Il existe plus de 1 400 applications relatives à la santé mentale sur le marché, un nombre constamment en croissance. Constituent-elles pour autant un moyen efficace de favoriser le bien-être des employés?

Réponse : selon Nature Digital Medicine, seulement 2,6 % de ces applications sont pertinentes sur le plan médical pour contribuer à traiter la dépression.

Toutefois, souligne Ryan Weiss, vice-président produits et expérience client, marché collectif à la Great-West, les participants qui bénéficient de divers points d’accès aux services de soins de santé sont mieux en mesure de gérer leur santé et celle de leurs proches.

Si l’industrie de l’assurance collective n’a pas encore mis au point ses propres applications en santé mentale, parce qu’elles sont très coûteuses et qu’il existe déjà plusieurs options, de nombreux assureurs cherchent à améliorer leurs services de santé numériques.

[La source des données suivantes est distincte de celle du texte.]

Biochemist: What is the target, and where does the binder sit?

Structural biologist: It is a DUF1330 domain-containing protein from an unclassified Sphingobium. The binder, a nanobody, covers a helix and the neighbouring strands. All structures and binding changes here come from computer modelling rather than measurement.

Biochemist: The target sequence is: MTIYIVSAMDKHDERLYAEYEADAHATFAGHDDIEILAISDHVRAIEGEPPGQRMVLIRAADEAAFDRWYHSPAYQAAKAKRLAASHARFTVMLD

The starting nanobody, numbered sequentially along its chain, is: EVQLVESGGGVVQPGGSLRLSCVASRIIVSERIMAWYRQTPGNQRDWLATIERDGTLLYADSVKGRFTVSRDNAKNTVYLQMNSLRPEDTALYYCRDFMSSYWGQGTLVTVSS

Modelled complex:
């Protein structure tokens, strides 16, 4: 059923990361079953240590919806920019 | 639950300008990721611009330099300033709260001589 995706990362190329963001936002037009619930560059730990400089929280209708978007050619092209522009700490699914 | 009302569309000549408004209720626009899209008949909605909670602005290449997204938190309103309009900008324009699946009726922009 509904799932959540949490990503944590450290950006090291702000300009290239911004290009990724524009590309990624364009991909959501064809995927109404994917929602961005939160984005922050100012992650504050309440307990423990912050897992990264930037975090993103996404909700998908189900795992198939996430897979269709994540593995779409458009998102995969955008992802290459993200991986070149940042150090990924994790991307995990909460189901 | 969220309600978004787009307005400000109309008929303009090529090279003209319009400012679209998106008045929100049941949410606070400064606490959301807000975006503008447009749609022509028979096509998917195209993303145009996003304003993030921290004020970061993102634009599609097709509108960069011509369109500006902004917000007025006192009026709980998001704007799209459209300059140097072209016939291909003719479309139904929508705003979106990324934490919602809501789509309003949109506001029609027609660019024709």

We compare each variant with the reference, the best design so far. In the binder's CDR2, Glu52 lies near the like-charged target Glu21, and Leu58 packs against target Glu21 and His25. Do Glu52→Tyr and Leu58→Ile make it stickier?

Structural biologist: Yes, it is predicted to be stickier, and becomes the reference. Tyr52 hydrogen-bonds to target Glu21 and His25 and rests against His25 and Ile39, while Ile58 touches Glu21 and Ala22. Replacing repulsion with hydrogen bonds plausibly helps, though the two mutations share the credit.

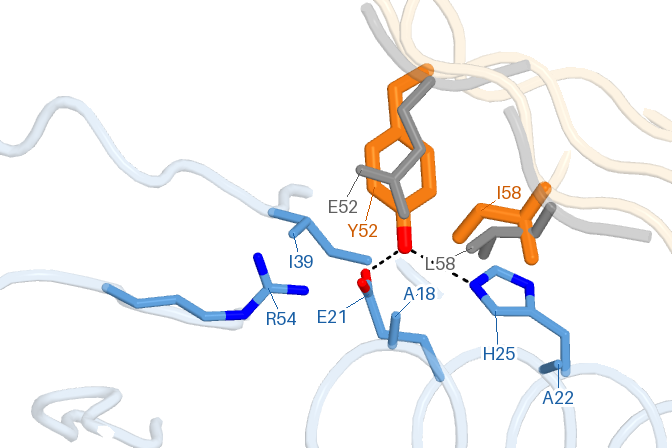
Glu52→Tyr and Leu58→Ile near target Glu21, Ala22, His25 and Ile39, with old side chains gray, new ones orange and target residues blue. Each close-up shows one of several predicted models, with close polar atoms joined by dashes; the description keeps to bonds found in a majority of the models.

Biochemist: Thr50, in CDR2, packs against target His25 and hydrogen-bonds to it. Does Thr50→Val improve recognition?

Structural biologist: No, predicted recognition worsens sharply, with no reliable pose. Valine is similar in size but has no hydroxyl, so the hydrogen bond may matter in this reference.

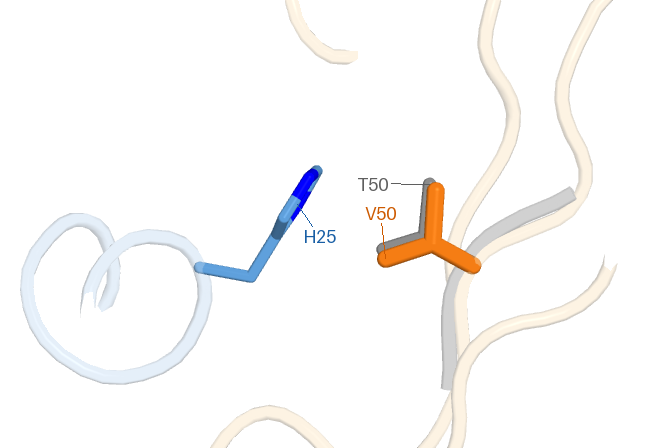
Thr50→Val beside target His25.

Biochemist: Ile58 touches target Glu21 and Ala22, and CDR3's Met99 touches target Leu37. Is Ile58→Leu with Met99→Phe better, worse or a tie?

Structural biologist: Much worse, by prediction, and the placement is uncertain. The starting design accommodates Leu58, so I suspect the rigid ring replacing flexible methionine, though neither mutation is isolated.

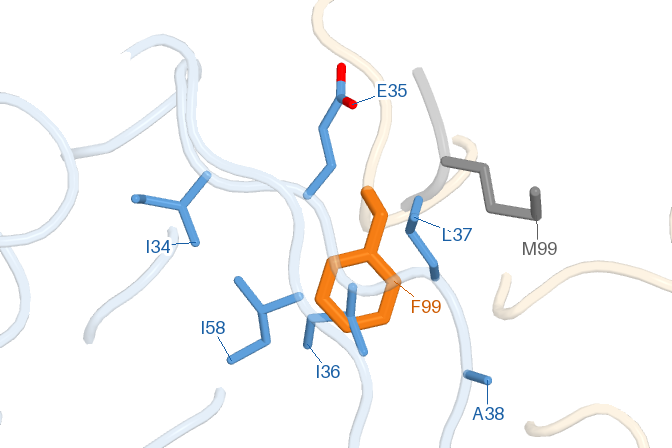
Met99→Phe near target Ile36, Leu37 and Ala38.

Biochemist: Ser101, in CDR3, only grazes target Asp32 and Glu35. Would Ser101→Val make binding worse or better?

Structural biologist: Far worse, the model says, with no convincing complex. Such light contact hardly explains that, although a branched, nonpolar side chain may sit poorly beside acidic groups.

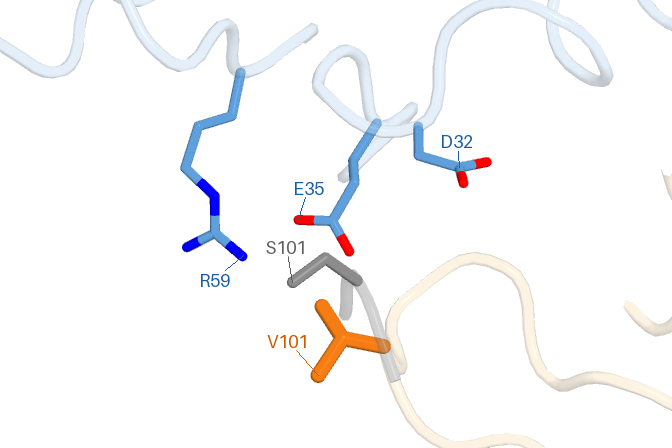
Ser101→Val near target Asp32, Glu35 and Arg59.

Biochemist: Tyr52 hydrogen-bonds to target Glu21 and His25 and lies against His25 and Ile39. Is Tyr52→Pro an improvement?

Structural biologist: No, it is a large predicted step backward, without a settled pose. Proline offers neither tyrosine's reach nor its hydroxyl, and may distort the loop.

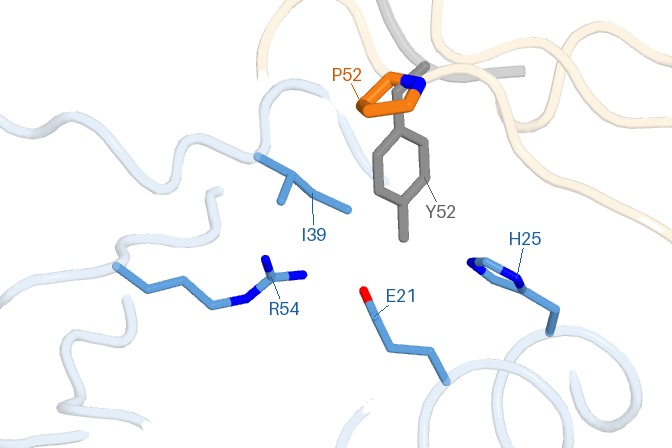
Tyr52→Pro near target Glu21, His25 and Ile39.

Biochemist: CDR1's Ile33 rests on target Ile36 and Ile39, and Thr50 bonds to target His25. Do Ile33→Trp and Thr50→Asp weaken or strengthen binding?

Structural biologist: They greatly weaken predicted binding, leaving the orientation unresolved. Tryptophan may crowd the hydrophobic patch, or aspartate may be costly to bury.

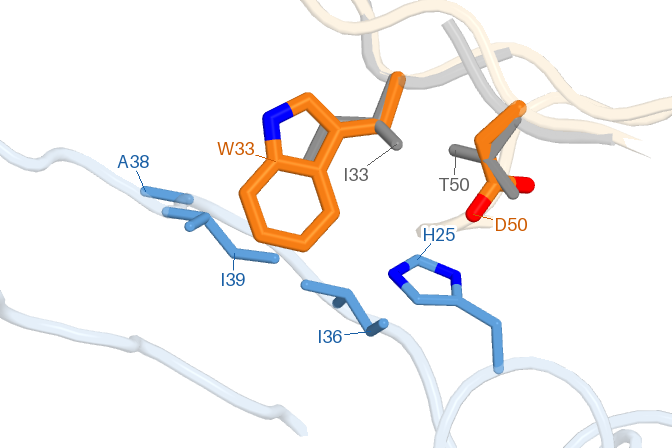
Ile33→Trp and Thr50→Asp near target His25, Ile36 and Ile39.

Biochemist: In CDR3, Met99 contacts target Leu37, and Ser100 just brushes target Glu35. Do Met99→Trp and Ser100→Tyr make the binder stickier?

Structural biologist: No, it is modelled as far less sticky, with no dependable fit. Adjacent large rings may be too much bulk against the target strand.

En septembre, Manuvie a lancé son application Vitalité, qui propose des évaluations du bien-être mental et est destinée aux régime d’avantages sociaux collectifs. La Corporation People, de son côté, a inauguré un centre de ressources en ligne comprenant un outil d’évaluation, un service de thérapie virtuelle et la collaboration virtuelle de psychiatres.

« Nous avons vite constaté une lacune dans les services offerts, indique Judith Plotkin, vice-présidente des solutions stratégiques en santé à People Corp. Les programmes d’aide aux employés (PAE) et les outils en ligne peuvent aider, mais pour les personnes ayant besoin d’une thérapie continue, il est difficile d’accéder à un traitement abordable. Il y a de longues listes d’attente et des frais élevés. »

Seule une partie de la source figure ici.